Each line below that contains the word "contacts" must be copied.

- Records from a dataset:

──────

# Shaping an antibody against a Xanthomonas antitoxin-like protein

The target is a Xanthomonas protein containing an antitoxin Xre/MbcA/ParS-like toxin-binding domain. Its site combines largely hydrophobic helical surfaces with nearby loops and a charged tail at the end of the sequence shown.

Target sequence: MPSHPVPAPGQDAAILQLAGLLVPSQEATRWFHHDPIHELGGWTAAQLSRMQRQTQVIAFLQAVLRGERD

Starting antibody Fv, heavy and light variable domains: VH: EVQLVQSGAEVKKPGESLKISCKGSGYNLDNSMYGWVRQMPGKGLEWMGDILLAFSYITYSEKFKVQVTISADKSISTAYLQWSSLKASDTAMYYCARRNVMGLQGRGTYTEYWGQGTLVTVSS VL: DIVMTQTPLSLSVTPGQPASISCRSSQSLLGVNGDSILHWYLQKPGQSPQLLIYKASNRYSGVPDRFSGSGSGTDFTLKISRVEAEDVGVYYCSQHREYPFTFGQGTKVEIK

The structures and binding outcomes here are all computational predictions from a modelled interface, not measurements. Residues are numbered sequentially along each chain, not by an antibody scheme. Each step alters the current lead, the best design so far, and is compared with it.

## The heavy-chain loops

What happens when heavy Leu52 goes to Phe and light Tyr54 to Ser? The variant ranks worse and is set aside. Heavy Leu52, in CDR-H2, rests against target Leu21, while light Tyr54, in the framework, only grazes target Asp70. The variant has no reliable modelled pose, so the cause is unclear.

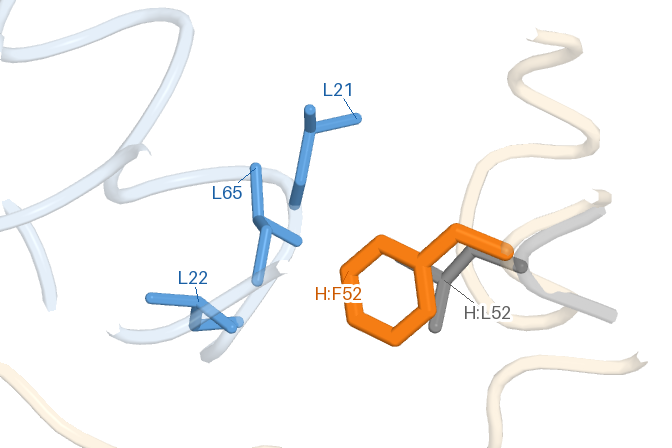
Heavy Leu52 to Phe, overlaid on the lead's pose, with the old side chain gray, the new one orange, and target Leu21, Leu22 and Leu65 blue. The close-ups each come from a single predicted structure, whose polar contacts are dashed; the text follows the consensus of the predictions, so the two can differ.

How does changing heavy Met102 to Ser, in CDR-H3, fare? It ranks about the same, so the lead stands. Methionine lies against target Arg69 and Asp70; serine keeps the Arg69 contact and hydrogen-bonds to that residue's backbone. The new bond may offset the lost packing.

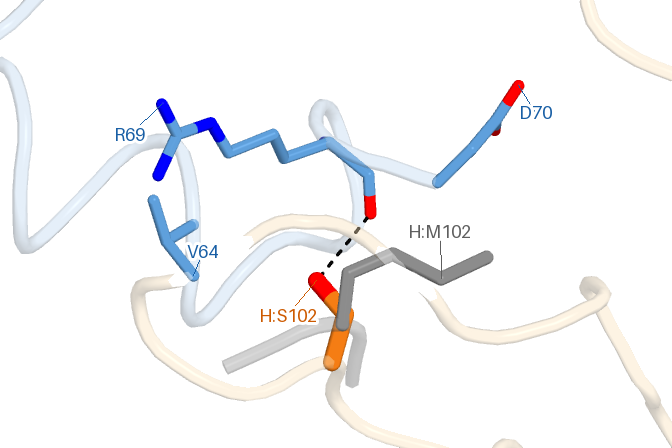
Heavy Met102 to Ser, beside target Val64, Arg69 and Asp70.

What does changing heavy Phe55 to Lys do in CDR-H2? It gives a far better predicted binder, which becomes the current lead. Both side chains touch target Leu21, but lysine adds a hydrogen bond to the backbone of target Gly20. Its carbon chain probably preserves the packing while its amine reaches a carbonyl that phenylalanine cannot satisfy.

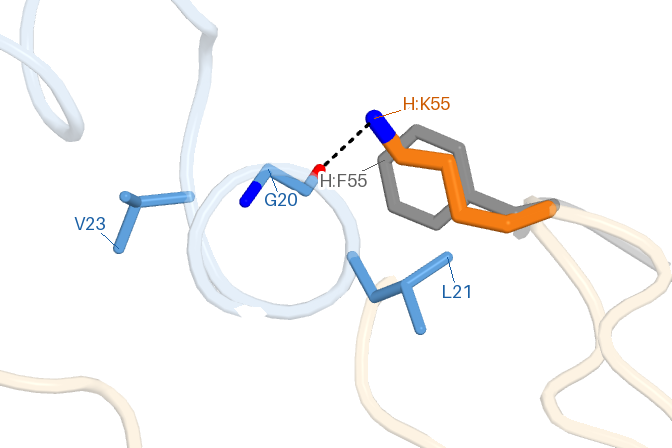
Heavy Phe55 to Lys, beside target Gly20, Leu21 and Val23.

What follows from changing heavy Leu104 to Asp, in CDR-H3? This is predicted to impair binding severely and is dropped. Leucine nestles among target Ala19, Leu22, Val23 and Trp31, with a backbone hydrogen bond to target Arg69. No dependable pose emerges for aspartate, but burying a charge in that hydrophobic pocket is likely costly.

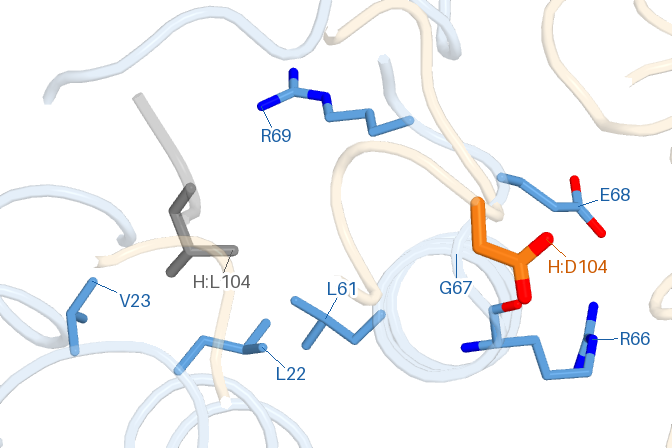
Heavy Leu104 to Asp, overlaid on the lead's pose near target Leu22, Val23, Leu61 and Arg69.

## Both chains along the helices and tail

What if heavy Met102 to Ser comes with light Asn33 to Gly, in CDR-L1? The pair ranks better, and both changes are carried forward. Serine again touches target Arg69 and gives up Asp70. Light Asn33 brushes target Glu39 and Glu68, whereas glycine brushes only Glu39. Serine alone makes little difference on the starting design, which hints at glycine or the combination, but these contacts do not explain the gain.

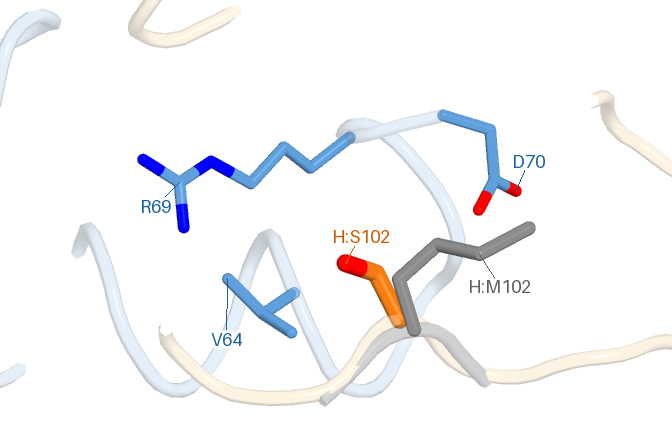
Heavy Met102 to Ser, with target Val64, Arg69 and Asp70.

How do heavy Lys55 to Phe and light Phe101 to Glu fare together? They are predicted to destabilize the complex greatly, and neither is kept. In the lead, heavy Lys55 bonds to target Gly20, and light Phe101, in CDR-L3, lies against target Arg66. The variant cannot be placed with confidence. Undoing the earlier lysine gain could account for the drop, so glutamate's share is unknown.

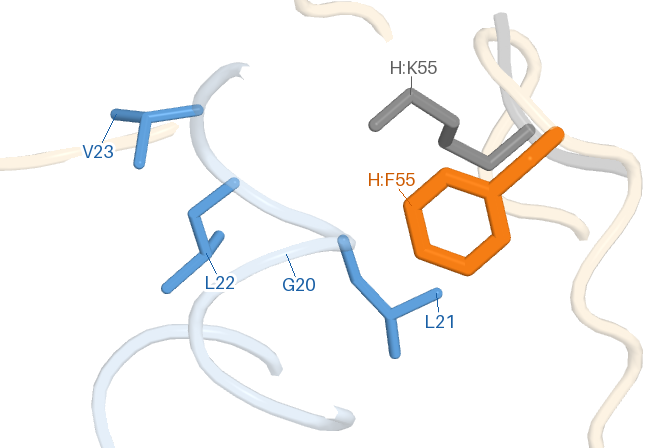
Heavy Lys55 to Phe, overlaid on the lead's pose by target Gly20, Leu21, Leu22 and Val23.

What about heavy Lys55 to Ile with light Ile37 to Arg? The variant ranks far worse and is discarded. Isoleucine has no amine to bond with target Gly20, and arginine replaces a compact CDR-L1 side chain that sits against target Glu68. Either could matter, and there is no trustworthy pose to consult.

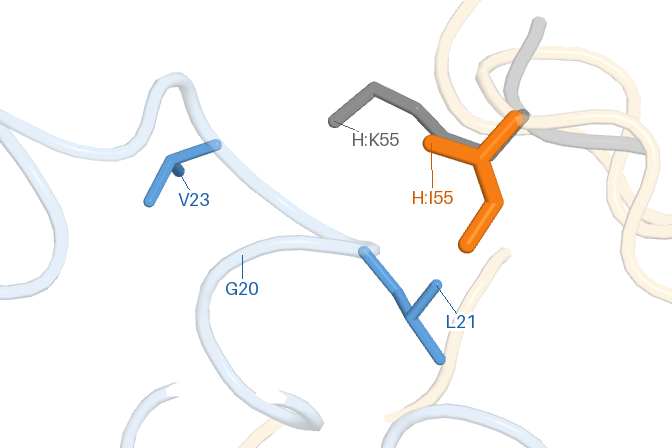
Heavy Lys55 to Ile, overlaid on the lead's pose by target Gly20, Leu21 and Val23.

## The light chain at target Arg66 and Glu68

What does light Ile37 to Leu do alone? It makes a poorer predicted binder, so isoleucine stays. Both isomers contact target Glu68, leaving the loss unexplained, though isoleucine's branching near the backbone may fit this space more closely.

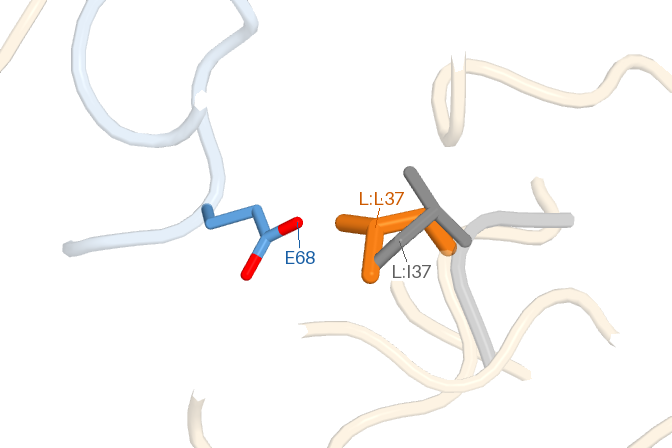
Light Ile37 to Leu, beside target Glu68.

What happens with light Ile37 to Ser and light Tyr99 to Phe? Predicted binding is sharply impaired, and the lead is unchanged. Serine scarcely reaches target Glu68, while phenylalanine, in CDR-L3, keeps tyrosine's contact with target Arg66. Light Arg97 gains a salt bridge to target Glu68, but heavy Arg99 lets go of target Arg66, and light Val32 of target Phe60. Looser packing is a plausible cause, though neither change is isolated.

──────

- SOLUTION FOR THIS EXERCISE:
Heavy Leu52 to Phe, overlaid on the lead's pose, with the old side chain gray, the new one orange, and target Leu21, Leu22 and Leu65 blue. The close-ups each come from a single predicted structure, whose polar contacts are dashed; the text follows the consensus of the predictions, so the two can differ.
What if heavy Met102 to Ser comes with light Asn33 to Gly, in CDR-L1? The pair ranks better, and both changes are carried forward. Serine again touches target Arg69 and gives up Asp70. Light Asn33 brushes target Glu39 and Glu68, whereas glycine brushes only Glu39. Serine alone makes little difference on the starting design, which hints at glycine or the combination, but these contacts do not explain the gain.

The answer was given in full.